RECORDS TO USE:
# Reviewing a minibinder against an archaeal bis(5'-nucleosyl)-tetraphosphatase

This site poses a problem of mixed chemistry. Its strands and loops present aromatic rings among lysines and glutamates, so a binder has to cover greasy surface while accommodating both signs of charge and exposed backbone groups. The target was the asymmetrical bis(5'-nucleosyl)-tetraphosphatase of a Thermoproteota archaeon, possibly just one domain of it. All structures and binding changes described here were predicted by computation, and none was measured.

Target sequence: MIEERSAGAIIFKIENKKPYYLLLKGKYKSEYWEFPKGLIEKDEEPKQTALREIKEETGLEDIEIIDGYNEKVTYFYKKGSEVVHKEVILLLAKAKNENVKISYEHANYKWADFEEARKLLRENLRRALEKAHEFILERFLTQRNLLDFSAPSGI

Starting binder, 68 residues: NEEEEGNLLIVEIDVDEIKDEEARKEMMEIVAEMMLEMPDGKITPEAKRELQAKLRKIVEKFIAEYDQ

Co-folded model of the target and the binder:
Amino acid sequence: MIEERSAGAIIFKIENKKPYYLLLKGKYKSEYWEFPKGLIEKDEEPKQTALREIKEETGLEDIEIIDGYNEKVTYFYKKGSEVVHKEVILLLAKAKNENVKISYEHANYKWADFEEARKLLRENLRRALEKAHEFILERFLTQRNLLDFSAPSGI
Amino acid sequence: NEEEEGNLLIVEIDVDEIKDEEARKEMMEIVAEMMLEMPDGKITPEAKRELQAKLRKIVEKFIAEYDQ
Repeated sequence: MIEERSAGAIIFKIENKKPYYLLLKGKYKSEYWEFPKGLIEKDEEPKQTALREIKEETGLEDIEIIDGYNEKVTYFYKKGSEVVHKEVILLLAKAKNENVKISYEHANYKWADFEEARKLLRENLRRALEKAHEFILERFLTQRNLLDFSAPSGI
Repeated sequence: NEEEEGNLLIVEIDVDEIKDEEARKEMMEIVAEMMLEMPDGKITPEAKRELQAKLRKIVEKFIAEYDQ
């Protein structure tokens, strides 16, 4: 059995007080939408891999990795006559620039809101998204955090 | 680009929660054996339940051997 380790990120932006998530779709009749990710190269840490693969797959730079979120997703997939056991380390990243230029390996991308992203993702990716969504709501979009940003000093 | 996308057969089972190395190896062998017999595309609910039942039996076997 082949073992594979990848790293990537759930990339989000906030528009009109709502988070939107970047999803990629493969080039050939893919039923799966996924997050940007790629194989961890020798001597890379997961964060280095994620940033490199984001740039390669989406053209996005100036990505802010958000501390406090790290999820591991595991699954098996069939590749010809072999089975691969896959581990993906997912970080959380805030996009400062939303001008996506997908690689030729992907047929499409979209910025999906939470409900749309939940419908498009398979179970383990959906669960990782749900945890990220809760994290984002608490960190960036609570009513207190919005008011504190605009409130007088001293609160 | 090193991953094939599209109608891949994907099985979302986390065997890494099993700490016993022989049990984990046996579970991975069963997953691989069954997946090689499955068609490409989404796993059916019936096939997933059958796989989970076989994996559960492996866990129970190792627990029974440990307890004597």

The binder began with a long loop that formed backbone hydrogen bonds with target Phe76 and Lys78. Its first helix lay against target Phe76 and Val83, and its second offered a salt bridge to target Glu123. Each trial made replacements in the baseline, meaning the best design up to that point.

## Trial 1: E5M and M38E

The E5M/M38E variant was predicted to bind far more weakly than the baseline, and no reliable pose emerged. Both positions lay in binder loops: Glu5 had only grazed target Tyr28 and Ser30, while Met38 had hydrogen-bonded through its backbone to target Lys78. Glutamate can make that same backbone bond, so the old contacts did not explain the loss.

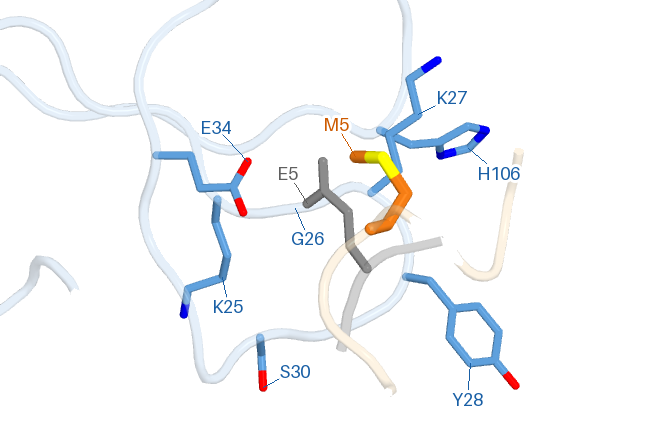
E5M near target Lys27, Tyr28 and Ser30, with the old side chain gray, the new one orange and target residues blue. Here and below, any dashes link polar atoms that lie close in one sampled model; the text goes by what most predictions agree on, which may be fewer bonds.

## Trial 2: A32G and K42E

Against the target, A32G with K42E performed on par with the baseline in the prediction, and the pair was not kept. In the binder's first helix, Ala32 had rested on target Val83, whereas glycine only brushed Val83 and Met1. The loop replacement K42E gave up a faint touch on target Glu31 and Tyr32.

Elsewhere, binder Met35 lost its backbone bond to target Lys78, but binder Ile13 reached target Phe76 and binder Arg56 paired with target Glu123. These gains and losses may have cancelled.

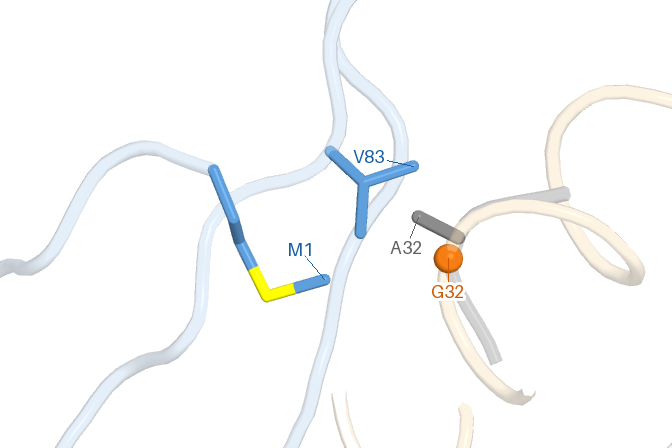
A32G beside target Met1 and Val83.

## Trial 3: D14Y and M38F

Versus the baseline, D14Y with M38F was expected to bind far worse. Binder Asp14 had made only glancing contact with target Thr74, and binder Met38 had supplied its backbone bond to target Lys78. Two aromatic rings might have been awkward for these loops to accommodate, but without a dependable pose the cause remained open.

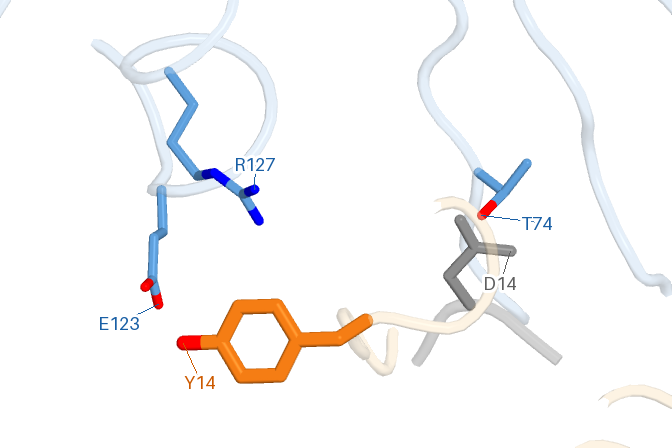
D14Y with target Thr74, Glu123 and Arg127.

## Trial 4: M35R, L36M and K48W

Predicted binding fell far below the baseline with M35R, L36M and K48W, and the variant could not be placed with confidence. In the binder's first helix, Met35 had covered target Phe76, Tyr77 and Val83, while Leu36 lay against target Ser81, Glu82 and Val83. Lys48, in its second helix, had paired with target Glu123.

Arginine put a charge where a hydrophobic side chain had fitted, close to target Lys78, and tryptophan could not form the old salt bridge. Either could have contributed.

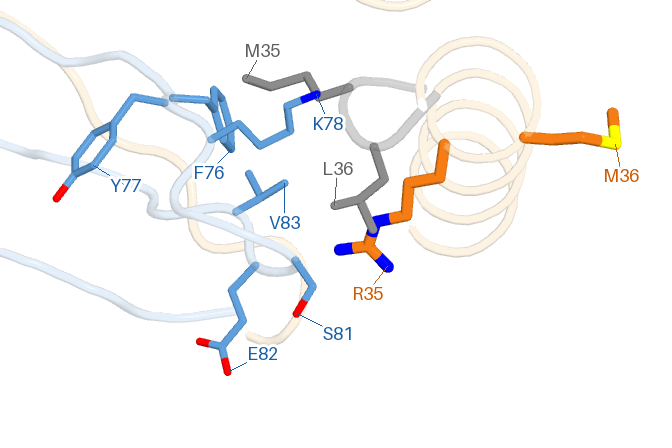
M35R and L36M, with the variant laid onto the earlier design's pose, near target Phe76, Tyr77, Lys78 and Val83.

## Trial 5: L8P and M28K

INSTRUCTIONS TO FOLLOW: The answer is every line in the data where the word "salt" appears.

RESULT FOR THIS EXERCISE:
The binder began with a long loop that formed backbone hydrogen bonds with target Phe76 and Lys78. Its first helix lay against target Phe76 and Val83, and its second offered a salt bridge to target Glu123. Each trial made replacements in the baseline, meaning the best design up to that point.
Arginine put a charge where a hydrophobic side chain had fitted, close to target Lys78, and tryptophan could not form the old salt bridge. Either could have contributed.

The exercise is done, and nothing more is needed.